▸ **Data shown**:
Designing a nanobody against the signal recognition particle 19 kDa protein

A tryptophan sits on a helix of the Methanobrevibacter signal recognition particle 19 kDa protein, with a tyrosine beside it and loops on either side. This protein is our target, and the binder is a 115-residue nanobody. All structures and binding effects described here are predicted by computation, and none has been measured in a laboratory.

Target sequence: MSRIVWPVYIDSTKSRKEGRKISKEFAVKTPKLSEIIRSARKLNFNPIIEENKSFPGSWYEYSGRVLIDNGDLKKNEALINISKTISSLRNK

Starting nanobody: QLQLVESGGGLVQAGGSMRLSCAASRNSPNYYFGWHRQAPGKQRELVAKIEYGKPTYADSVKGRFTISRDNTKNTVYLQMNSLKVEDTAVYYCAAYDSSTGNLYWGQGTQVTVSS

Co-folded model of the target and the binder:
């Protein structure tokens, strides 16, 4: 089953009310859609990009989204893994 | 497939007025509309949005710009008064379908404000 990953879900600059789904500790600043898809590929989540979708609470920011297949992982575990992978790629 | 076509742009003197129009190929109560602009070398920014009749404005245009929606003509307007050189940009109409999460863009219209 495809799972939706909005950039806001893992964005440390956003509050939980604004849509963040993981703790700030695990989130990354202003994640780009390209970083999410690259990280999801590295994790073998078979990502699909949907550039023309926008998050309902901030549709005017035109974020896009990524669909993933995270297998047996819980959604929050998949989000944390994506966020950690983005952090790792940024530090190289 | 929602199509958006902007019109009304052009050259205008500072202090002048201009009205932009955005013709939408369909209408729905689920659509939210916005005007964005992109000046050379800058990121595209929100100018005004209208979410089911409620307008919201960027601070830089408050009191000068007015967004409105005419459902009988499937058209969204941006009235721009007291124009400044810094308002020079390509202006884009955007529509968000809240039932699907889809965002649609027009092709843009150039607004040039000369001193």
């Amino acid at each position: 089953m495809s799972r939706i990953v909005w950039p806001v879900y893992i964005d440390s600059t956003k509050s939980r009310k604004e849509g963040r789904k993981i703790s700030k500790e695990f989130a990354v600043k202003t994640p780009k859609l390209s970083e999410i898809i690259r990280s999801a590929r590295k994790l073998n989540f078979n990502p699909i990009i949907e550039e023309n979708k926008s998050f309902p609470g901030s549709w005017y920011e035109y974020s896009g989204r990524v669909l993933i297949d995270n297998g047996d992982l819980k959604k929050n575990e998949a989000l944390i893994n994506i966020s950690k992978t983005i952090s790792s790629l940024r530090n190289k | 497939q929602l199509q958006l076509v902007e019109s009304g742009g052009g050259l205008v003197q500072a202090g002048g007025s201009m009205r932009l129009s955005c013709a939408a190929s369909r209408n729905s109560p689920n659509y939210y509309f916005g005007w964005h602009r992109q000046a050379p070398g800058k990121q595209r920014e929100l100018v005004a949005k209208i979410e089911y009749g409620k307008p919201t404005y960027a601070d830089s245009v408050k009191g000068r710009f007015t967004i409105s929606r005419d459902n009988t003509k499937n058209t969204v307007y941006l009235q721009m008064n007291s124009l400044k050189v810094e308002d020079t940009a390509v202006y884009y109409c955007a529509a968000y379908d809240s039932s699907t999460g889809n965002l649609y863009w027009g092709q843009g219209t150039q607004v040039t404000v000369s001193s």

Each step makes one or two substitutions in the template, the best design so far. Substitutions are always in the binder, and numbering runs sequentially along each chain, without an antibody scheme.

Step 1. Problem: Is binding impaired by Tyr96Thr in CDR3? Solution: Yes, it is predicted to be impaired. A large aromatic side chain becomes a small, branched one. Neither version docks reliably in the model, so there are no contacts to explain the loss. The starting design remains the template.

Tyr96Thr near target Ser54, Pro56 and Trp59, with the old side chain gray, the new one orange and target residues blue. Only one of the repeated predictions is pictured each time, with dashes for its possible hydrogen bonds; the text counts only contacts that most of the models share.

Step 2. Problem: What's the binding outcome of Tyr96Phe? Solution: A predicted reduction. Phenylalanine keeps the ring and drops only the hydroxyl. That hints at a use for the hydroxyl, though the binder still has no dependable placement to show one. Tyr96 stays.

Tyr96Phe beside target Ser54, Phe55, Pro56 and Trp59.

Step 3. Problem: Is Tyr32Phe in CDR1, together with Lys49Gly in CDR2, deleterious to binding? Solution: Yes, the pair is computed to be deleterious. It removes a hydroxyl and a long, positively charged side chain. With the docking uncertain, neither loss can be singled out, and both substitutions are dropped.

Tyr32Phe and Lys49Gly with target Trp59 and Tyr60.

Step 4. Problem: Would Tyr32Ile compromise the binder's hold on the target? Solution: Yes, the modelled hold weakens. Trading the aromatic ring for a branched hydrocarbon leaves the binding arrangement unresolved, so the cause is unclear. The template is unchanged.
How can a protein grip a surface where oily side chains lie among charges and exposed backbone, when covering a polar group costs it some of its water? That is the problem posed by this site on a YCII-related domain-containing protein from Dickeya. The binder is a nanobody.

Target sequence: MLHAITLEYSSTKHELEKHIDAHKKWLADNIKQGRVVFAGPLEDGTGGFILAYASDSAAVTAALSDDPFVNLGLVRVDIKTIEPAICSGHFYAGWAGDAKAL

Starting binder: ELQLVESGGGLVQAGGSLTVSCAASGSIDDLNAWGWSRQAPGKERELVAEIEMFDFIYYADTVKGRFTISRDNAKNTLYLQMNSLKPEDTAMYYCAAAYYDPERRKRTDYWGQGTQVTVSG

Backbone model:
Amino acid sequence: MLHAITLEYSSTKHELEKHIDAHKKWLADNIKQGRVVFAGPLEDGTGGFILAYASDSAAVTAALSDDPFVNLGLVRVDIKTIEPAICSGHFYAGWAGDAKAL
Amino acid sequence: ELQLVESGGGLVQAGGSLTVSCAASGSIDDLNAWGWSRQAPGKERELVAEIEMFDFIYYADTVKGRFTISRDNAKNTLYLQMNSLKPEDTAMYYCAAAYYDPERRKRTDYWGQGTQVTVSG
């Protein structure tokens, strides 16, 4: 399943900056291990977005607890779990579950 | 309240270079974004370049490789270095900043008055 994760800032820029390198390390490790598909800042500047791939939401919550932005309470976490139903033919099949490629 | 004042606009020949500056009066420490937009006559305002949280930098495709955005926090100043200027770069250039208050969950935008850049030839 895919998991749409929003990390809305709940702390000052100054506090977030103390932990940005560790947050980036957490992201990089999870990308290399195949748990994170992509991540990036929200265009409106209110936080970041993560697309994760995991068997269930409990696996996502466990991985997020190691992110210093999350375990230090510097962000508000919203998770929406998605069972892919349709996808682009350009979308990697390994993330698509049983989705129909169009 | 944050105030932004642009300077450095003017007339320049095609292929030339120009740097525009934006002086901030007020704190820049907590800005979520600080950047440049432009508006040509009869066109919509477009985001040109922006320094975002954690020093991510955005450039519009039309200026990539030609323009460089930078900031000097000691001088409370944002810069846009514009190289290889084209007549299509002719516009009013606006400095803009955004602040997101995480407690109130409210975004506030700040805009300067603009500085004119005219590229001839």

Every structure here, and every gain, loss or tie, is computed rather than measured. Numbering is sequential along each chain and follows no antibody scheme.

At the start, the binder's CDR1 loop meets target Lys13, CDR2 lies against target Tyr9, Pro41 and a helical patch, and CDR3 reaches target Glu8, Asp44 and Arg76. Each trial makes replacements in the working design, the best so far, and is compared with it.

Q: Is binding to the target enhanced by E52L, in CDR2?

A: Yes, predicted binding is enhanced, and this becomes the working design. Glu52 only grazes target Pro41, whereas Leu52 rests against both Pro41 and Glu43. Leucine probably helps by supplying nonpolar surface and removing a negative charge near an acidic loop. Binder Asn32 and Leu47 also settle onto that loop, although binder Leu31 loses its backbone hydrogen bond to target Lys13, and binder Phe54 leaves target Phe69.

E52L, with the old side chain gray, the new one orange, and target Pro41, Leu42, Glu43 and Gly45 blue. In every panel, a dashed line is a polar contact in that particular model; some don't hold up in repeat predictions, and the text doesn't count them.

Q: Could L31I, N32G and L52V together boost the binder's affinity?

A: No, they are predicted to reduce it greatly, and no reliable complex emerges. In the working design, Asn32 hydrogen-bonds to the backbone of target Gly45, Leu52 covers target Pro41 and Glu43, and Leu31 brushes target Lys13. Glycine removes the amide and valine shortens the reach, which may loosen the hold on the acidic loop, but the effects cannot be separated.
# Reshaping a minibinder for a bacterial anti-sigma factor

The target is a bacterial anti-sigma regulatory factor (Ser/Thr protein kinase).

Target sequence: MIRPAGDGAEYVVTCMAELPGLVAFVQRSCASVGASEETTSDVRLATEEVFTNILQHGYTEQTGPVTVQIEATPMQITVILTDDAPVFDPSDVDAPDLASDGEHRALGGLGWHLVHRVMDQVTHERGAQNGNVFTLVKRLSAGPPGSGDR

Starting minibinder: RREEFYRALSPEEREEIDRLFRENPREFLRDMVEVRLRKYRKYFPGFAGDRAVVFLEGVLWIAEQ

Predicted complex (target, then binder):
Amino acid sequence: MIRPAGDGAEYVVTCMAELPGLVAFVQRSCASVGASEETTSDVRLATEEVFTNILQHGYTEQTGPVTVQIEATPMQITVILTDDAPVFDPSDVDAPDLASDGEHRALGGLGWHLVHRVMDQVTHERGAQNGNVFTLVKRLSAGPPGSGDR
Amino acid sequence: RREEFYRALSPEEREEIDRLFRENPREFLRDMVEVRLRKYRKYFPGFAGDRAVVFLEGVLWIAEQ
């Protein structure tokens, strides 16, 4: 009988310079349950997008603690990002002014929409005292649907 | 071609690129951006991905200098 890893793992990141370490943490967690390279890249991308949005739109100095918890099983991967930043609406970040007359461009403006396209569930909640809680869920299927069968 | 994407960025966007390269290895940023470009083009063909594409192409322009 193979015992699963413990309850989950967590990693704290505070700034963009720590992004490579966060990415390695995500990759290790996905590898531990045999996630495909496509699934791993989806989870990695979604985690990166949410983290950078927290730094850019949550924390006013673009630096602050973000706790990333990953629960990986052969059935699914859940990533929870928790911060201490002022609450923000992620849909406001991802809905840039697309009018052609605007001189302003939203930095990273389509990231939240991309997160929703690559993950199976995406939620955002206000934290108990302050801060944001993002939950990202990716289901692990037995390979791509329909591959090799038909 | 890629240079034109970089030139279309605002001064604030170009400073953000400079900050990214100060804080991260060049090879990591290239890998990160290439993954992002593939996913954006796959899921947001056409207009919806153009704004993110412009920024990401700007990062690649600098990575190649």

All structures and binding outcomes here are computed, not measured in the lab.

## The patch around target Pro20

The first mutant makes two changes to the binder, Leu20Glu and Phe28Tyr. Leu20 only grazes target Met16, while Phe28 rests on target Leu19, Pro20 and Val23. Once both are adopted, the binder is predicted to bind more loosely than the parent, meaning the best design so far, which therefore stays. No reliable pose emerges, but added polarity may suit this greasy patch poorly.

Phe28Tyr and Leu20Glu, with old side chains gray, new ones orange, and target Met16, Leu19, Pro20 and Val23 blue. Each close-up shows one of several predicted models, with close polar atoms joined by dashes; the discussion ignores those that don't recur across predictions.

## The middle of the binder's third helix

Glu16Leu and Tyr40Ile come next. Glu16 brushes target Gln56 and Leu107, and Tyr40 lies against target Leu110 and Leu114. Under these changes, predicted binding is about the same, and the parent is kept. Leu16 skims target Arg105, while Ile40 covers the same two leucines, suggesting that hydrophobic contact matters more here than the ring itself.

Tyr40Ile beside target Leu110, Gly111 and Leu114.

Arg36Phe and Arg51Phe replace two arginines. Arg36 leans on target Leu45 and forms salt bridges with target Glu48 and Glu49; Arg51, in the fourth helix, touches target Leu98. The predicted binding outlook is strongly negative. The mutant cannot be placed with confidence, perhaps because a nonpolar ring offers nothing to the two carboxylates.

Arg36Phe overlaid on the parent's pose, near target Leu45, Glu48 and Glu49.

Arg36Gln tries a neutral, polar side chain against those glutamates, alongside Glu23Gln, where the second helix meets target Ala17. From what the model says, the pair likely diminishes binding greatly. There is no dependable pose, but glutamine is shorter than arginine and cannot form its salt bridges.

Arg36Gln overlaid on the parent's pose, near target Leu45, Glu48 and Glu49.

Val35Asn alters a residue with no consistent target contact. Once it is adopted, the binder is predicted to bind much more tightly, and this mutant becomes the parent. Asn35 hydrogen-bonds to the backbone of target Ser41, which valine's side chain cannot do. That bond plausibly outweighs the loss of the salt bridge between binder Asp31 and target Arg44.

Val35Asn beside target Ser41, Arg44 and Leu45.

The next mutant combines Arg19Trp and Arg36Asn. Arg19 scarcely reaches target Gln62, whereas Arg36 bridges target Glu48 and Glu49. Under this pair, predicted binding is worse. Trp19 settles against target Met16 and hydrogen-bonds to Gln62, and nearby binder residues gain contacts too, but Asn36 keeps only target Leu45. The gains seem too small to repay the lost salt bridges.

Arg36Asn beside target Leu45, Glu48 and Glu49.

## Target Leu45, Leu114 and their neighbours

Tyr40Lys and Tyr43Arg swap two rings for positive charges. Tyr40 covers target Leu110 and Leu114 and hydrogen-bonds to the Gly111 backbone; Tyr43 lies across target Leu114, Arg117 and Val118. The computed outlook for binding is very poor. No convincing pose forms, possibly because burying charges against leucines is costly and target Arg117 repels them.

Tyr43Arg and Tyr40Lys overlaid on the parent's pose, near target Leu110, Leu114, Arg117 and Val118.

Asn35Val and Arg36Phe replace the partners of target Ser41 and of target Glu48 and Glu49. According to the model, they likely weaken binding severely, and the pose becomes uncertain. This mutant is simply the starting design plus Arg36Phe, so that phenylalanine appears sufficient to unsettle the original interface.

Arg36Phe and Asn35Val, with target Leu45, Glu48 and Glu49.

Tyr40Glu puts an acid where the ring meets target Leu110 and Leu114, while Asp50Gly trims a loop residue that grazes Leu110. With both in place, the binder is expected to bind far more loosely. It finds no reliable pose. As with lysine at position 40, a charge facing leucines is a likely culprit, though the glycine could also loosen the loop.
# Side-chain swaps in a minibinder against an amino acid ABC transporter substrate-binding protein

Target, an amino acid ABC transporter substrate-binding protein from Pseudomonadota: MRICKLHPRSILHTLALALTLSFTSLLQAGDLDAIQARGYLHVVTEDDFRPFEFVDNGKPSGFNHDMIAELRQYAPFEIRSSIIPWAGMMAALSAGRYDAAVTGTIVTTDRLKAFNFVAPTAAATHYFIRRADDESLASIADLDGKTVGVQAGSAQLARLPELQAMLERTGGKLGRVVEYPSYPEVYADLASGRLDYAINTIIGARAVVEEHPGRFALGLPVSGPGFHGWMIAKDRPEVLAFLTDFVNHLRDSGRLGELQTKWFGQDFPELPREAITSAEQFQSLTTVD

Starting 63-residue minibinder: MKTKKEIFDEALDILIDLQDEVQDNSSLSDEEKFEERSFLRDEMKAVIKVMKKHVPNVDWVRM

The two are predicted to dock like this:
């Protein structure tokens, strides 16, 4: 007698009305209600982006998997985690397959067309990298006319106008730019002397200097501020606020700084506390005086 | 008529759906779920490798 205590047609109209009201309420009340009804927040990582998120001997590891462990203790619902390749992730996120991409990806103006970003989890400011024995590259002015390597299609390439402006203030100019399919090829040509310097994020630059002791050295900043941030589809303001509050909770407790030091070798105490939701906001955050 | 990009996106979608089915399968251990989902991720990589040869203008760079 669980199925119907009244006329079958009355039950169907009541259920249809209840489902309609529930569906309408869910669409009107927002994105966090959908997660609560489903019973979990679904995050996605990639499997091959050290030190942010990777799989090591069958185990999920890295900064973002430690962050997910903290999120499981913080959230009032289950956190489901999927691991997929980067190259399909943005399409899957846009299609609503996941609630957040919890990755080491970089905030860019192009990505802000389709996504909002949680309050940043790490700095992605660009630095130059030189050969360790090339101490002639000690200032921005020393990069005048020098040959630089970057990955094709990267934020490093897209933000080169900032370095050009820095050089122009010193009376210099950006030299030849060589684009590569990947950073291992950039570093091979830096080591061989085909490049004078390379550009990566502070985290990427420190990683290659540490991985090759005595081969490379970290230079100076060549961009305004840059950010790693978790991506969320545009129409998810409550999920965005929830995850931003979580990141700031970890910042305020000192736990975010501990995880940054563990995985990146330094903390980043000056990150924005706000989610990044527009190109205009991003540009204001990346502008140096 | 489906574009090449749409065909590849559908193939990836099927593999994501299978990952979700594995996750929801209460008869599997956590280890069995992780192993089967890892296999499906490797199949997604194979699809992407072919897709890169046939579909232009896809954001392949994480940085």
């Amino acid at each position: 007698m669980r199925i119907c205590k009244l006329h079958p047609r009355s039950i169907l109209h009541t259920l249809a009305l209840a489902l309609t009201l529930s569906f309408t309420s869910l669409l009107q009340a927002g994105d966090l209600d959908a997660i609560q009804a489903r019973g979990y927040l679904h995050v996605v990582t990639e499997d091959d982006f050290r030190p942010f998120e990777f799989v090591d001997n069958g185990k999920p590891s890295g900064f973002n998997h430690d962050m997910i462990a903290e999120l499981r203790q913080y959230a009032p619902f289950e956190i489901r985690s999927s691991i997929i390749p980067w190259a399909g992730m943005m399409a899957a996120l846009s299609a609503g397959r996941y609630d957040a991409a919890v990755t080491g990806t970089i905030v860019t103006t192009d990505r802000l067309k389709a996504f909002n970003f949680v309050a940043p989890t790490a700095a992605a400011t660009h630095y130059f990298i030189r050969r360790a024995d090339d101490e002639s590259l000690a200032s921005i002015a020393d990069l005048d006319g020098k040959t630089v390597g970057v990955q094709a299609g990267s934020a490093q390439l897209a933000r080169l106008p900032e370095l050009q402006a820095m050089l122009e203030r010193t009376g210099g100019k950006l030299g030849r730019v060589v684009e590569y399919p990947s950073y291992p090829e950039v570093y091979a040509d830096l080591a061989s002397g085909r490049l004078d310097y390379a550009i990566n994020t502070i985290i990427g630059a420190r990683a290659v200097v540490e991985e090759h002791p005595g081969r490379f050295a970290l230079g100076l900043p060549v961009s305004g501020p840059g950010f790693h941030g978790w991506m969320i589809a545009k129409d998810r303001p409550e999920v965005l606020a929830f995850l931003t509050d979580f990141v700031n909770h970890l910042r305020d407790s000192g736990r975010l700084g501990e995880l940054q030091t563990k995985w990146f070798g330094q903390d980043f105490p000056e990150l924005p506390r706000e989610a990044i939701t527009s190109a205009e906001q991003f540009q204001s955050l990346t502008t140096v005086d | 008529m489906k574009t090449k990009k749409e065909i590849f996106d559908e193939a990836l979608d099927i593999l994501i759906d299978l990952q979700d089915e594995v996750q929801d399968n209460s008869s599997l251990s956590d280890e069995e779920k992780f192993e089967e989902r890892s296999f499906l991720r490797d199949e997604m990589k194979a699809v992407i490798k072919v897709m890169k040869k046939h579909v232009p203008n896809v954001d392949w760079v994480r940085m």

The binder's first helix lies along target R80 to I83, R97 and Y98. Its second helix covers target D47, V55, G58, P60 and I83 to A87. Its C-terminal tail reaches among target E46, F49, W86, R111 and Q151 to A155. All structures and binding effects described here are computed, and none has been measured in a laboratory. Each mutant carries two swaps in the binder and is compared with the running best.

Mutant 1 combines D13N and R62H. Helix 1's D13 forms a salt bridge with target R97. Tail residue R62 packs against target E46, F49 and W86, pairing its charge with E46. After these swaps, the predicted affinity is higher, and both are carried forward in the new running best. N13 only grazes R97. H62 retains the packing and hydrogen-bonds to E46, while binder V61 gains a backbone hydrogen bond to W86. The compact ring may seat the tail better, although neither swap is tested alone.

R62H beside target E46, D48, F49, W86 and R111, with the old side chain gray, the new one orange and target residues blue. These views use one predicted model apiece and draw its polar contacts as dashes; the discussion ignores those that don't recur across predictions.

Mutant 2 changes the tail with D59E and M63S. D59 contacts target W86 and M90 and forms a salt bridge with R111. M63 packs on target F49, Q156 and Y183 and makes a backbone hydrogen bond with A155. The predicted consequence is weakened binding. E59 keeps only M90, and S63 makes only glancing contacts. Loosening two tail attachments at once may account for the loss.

▸ **What this task involves**: Restate the material word for word, but only from its first line through the line containing "Co-folded model of".

▸ **Your solution**:
Designing a nanobody against the signal recognition particle 19 kDa protein

A tryptophan sits on a helix of the Methanobrevibacter signal recognition particle 19 kDa protein, with a tyrosine beside it and loops on either side. This protein is our target, and the binder is a 115-residue nanobody. All structures and binding effects described here are predicted by computation, and none has been measured in a laboratory.

Target sequence: MSRIVWPVYIDSTKSRKEGRKISKEFAVKTPKLSEIIRSARKLNFNPIIEENKSFPGSWYEYSGRVLIDNGDLKKNEALINISKTISSLRNK

Starting nanobody: QLQLVESGGGLVQAGGSMRLSCAASRNSPNYYFGWHRQAPGKQRELVAKIEYGKPTYADSVKGRFTISRDNTKNTVYLQMNSLKVEDTAVYYCAAYDSSTGNLYWGQGTQVTVSS

Co-folded model of the target and the binder:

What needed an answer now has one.